**ABOUT THIS TASK**. Look through the material below and say how many of its lines carry the string "lead". Only the number should be given.

**DATA SHOWN**.
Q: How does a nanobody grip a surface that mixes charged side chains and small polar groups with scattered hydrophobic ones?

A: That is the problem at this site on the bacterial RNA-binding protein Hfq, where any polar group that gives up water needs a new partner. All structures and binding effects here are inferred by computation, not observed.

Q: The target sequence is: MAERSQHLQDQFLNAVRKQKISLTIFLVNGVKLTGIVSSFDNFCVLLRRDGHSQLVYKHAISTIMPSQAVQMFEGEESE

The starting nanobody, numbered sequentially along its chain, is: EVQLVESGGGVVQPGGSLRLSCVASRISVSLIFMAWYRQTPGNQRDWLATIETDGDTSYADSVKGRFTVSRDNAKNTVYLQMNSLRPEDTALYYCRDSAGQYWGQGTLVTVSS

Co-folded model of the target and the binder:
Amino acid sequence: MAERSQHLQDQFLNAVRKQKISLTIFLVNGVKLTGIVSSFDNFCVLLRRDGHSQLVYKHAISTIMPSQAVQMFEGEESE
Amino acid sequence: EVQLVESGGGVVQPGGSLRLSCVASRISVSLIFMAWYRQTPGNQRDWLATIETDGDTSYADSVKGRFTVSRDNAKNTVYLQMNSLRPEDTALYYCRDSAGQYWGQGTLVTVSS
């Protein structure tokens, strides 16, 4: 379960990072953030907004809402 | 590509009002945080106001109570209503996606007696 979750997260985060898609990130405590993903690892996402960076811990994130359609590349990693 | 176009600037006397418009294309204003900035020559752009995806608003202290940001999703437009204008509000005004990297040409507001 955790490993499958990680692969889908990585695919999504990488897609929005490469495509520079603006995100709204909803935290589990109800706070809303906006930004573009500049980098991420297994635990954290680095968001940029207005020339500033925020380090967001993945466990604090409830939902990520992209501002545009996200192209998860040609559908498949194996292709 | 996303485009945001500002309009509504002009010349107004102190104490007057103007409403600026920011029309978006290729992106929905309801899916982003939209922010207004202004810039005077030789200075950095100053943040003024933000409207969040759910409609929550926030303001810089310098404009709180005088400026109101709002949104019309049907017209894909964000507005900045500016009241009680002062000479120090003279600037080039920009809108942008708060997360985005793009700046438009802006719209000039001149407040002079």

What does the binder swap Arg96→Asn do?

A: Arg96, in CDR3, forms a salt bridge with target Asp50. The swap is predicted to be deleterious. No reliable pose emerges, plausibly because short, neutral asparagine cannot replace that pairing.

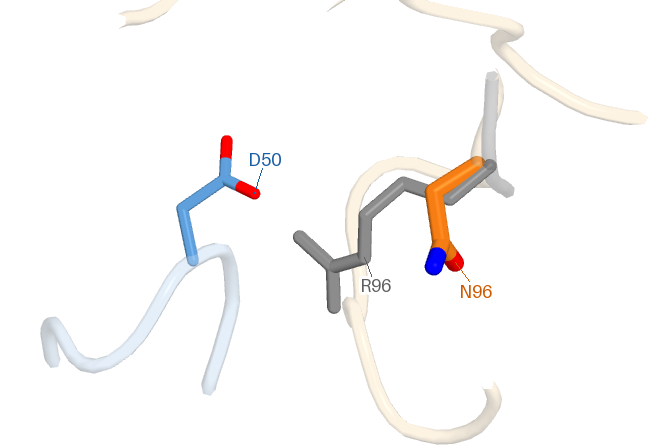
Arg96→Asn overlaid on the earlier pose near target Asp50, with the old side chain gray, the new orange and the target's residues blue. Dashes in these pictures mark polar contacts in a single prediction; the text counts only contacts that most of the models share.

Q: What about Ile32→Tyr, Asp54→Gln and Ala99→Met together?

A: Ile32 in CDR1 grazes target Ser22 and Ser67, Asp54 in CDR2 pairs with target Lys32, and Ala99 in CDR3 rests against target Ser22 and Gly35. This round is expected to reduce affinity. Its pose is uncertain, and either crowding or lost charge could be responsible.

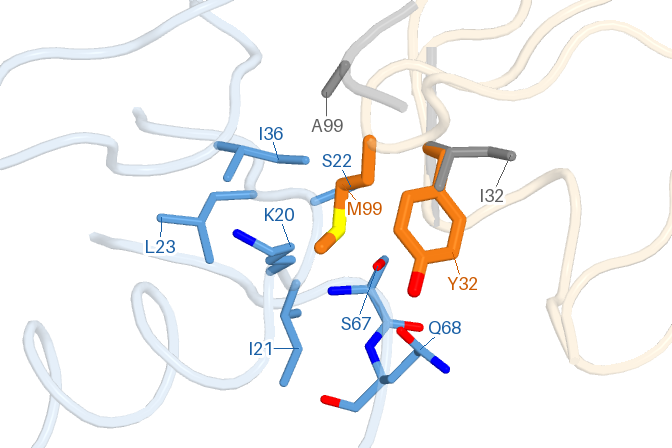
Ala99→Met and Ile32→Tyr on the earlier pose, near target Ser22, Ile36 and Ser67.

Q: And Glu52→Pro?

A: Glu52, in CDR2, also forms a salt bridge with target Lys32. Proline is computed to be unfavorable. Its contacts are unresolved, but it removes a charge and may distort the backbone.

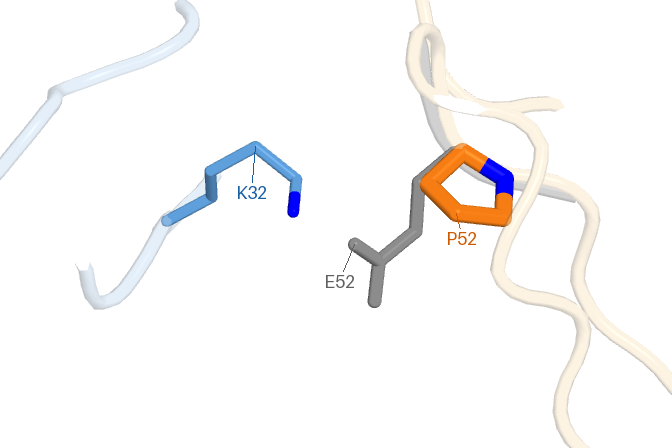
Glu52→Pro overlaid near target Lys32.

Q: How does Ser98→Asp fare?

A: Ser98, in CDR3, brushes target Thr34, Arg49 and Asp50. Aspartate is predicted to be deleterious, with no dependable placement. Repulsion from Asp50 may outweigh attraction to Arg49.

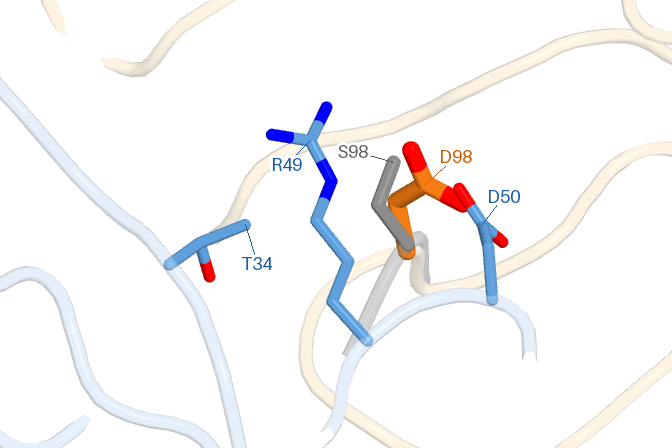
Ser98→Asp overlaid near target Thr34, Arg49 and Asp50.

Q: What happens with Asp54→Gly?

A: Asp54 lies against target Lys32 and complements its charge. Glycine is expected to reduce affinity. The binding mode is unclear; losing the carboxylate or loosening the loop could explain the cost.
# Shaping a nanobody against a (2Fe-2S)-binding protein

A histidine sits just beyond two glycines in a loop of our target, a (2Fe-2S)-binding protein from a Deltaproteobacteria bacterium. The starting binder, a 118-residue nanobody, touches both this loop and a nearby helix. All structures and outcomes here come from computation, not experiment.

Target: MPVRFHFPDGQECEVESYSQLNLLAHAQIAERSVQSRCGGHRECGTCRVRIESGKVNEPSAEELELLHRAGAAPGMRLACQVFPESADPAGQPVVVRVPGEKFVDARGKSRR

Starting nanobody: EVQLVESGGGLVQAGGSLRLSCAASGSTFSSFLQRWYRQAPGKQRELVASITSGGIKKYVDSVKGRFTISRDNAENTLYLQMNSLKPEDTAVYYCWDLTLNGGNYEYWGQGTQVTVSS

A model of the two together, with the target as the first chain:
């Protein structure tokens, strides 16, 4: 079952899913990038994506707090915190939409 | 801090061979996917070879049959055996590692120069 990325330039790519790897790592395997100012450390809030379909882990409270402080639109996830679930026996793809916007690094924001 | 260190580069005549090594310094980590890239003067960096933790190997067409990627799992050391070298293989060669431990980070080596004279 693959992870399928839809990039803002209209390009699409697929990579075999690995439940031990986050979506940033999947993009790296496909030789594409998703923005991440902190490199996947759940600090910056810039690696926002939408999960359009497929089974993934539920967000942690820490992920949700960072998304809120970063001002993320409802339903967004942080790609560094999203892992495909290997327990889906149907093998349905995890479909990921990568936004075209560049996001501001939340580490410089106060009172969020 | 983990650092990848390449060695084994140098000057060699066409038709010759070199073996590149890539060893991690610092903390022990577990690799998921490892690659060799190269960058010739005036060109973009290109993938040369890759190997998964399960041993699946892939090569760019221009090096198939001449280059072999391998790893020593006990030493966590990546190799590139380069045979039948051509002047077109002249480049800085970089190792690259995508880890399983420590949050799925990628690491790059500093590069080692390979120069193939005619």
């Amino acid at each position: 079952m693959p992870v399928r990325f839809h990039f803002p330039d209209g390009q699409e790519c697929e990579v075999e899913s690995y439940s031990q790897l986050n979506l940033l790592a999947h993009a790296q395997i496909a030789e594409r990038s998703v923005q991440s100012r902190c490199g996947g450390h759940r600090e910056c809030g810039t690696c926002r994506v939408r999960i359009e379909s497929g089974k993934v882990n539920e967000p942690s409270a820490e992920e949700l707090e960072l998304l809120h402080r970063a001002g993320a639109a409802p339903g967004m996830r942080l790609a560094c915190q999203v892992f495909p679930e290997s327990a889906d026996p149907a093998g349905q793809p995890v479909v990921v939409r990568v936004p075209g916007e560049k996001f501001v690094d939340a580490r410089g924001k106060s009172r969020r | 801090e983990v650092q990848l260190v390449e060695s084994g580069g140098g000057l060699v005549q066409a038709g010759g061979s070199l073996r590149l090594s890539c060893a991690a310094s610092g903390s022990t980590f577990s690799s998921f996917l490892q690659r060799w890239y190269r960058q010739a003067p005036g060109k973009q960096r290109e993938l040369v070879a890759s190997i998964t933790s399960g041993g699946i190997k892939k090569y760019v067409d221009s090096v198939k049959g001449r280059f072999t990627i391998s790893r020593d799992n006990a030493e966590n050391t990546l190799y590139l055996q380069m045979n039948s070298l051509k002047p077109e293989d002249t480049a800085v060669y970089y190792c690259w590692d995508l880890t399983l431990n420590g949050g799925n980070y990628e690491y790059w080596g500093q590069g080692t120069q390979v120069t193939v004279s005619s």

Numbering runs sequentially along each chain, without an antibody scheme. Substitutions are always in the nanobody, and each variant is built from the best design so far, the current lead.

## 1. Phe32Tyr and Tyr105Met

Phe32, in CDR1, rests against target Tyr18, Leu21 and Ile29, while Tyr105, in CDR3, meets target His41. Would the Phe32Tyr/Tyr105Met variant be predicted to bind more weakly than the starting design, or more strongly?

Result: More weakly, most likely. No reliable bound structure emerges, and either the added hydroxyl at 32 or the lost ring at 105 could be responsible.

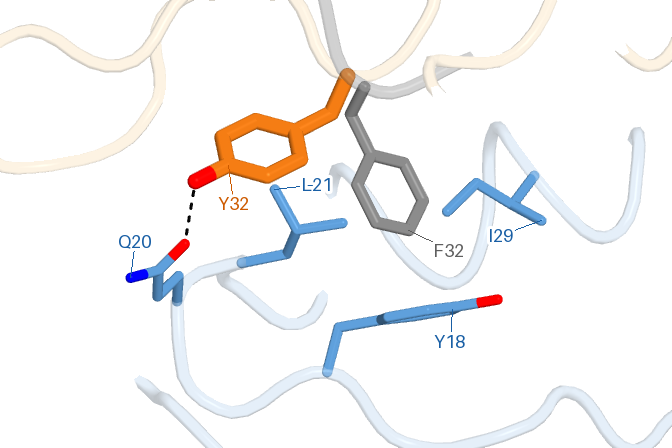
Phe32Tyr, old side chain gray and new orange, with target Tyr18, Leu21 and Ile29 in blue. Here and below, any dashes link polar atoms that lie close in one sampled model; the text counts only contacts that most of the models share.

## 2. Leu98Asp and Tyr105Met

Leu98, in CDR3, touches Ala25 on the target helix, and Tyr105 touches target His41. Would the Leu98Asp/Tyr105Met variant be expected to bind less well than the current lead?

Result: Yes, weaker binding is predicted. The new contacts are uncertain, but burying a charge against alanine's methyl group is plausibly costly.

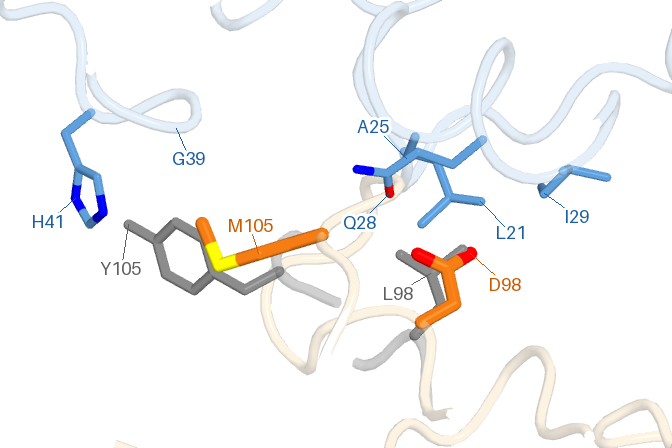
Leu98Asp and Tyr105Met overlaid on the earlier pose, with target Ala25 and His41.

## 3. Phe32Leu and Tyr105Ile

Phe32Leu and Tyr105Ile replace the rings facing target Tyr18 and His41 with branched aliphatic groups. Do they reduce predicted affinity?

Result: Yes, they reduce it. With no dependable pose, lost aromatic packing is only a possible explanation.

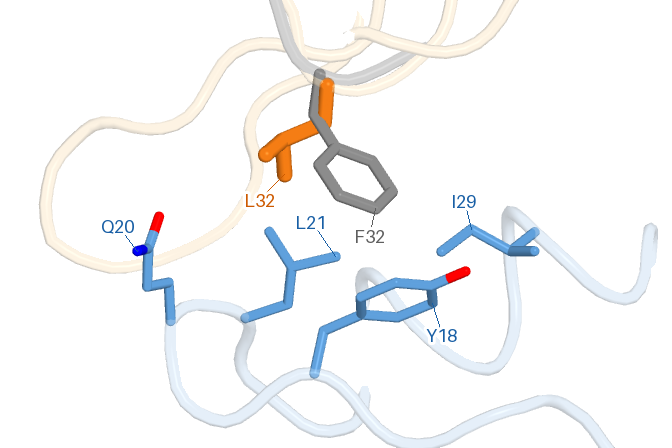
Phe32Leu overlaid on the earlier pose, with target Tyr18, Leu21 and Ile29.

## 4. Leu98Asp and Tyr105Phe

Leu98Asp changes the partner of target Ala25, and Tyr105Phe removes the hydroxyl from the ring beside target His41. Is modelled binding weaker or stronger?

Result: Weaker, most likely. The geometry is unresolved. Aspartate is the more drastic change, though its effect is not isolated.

**ANSWER AREA**. 2